Shallot Vinaigrette Dressing – Option 2

  • 3 Tablespoons white wine vinegar
  • 2 Tablespoons shallots minced
  • 2 teaspoons maple syrup
  • 1 teaspoon dijon mustard
  • ½ teaspoon kosher salt
  • Freshly ground pepper
  • 6 Tablespoons olive oil


  • Preheat oven to 400°F. Line a baking sheet with parchment paper and set aside.
  • Cook farro according to directions using chicken or vegetable stock. Drain and set aside.

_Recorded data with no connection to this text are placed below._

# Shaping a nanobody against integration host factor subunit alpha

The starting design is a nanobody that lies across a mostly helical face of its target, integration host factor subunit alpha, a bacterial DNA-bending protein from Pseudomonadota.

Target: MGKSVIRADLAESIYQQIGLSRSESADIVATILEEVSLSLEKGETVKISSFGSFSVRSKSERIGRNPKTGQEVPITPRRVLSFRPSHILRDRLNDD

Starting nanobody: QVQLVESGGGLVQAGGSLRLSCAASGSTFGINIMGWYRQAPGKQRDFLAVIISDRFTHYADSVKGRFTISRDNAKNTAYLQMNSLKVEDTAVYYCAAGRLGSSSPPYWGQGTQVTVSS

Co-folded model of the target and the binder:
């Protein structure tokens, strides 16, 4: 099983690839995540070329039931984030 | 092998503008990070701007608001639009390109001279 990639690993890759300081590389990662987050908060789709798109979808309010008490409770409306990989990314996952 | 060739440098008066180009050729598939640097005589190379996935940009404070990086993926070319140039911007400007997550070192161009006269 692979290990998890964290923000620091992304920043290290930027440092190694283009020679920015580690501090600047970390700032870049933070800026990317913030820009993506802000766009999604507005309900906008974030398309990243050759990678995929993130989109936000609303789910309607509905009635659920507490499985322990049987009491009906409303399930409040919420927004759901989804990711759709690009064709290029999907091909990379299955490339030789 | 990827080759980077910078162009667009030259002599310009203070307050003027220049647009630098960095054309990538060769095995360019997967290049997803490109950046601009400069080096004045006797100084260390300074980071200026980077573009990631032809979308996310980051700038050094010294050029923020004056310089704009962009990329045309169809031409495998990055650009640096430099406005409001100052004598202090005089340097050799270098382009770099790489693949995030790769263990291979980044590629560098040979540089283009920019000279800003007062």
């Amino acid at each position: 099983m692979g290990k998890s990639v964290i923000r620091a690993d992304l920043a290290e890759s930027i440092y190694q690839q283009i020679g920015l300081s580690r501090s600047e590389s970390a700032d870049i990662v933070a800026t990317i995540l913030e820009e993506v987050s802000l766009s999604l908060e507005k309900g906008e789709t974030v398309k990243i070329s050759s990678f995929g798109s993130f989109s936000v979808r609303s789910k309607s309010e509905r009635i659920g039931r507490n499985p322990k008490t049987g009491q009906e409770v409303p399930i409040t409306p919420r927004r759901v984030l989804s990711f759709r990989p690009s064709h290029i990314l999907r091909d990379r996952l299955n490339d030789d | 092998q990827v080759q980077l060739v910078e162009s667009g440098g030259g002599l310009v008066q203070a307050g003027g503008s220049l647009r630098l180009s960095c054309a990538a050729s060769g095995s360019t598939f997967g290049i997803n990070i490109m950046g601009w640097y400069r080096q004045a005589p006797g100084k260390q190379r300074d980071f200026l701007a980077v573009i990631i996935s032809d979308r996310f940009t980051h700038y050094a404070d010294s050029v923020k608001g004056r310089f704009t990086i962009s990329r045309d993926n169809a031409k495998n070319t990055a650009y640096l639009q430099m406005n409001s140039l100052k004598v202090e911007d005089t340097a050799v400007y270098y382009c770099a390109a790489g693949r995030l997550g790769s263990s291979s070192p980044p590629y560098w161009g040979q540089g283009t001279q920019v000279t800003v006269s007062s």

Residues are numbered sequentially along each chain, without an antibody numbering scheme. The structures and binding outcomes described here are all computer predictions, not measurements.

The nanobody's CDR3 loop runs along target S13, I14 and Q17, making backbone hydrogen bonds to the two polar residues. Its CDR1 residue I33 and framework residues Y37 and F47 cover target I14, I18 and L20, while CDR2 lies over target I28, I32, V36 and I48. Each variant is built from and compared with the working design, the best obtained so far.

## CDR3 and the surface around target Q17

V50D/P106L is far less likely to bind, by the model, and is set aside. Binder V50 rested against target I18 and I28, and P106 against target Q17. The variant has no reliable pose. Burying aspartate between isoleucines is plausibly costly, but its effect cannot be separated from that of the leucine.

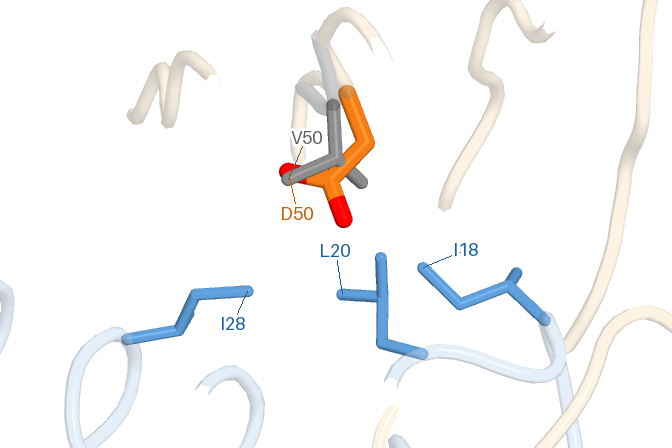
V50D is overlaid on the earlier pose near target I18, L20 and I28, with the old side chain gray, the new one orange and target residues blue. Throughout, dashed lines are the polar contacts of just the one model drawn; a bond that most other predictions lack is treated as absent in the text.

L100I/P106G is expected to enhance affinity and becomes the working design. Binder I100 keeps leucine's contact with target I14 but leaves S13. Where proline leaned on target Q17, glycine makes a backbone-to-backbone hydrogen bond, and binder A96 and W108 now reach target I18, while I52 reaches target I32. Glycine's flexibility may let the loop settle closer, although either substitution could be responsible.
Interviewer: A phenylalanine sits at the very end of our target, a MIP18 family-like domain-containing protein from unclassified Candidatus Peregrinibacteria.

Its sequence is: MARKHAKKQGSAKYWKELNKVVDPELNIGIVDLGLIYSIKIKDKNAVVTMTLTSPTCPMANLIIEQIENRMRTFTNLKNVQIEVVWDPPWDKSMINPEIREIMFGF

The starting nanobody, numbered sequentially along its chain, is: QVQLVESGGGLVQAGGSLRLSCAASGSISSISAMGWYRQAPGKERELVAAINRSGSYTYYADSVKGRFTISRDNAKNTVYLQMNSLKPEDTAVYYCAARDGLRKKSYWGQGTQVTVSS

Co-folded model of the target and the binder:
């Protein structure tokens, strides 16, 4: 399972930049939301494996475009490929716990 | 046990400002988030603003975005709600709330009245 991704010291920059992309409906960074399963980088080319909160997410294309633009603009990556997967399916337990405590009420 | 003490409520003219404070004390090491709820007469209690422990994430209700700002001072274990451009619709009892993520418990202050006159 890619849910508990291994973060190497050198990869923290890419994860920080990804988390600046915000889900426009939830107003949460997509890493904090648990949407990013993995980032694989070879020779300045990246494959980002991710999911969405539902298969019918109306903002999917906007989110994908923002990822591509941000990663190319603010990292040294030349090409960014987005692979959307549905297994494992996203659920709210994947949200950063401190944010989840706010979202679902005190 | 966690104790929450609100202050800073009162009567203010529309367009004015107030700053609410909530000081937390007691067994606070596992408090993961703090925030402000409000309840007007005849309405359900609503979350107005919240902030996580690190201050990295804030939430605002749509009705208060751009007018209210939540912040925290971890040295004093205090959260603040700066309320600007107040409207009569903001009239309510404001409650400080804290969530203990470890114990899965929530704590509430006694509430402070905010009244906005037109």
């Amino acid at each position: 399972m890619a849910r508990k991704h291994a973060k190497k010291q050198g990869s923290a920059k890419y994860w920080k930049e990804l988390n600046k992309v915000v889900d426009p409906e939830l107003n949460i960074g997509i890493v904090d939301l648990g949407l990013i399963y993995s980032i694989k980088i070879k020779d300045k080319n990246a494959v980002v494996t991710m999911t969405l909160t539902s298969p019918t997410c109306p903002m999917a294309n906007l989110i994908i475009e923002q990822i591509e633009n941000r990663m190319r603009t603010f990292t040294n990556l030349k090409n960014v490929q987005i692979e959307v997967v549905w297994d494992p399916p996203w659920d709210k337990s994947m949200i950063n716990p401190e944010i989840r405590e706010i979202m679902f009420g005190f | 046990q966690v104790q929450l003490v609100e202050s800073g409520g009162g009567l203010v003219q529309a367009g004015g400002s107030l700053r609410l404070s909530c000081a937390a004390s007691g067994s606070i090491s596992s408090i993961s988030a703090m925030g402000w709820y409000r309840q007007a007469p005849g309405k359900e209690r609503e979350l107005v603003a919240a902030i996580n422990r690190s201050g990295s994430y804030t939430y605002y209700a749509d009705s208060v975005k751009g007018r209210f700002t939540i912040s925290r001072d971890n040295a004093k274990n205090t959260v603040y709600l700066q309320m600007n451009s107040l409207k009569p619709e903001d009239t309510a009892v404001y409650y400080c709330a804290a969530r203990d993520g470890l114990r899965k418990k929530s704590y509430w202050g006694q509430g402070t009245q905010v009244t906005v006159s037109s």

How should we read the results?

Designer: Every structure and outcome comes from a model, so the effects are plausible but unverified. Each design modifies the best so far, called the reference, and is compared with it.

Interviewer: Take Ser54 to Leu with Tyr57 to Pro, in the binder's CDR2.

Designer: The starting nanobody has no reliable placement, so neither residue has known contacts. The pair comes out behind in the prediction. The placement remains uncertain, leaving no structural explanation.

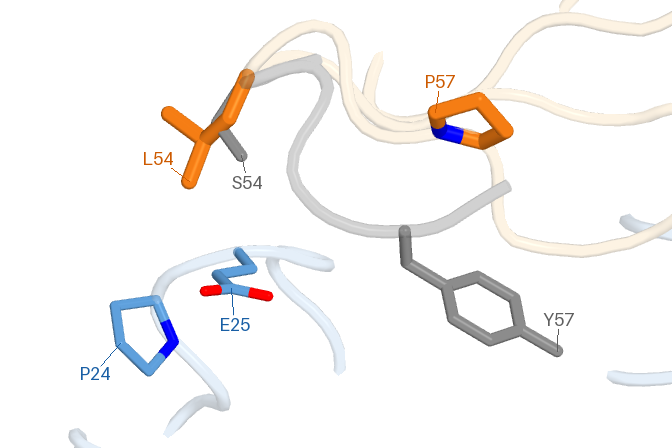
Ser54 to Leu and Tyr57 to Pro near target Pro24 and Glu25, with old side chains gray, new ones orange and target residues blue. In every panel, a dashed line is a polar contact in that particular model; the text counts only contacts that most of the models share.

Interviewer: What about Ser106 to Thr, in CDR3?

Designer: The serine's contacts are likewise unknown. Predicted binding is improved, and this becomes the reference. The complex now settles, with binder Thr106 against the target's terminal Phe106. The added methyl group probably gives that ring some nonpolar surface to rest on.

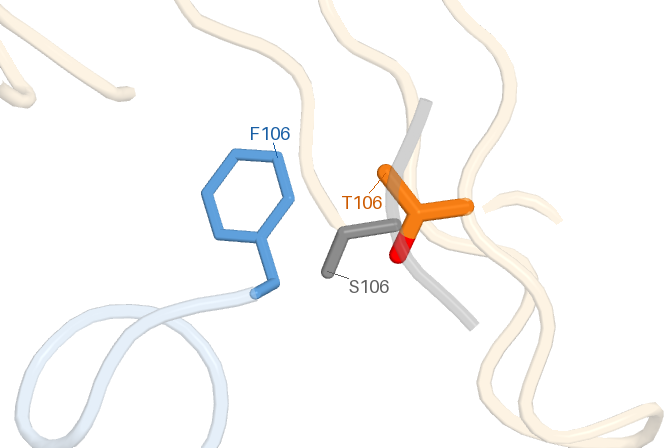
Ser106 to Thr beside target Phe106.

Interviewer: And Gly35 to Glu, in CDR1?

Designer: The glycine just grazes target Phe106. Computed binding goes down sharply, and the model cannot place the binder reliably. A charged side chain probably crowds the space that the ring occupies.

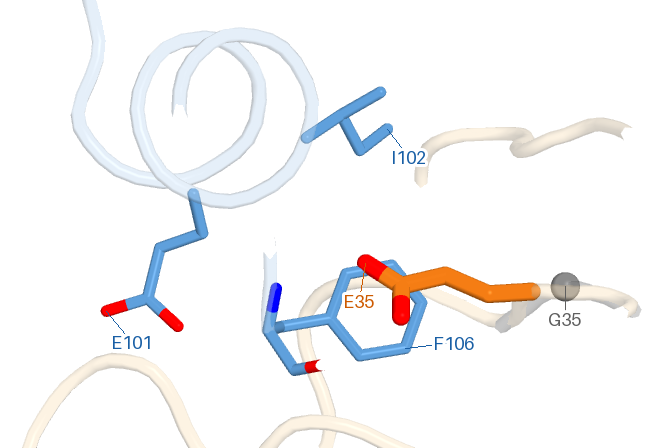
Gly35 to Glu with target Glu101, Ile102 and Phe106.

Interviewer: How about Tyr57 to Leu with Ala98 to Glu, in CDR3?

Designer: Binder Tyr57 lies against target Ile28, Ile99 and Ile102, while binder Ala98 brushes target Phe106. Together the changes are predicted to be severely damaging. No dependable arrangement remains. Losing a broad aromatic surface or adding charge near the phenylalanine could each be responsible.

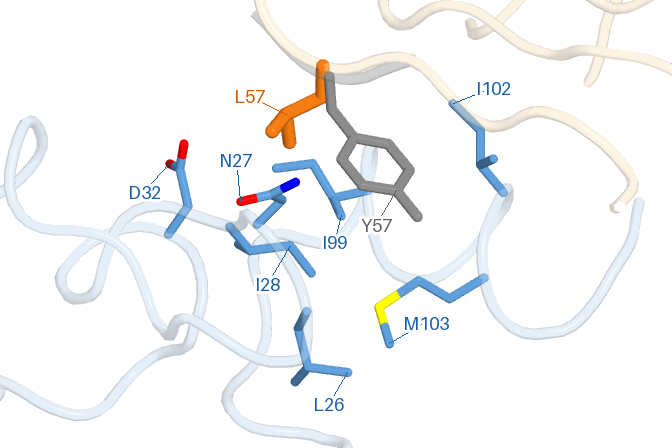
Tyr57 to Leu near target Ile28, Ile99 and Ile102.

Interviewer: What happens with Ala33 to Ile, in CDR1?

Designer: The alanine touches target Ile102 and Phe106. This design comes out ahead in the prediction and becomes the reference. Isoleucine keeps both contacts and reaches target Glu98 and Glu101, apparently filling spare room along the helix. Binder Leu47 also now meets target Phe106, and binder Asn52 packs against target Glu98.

  • Toss the butternut squash with 1-2 tablespoons of olive oil, salt and pepper. Place on the prepared baking sheet and roast for 20 minutes or until squash is tender. Remove from the oven and set aside to cool.
  • While the squash and farro are cooking, sear the salmon. Place salmon on a plate, season with salt and pepper and allow to come up to room temperature for about 10 minutes.
  • Place olive oil in a heavy-bottomed skillet and heat over medium heat for a couple of minutes. Sear salmon flesh-side down for 3 minutes, until golden brown and crispy. Flip the salmon over and continue to cook for an additional 3 minutes or until desired doneness. Place salmon on a plate.
  • Make your dressing: Combine all the ingredients in a jar and shake to combine. Set aside.
  • Make the salad: place farro, squash, toasted walnuts and arugula in a large salad bowl. Drizzle with the dressing and toss. Divide salad between plates. Place salmon on top of salad and sprinkle with pomegranate arils and a drizzle of dressing.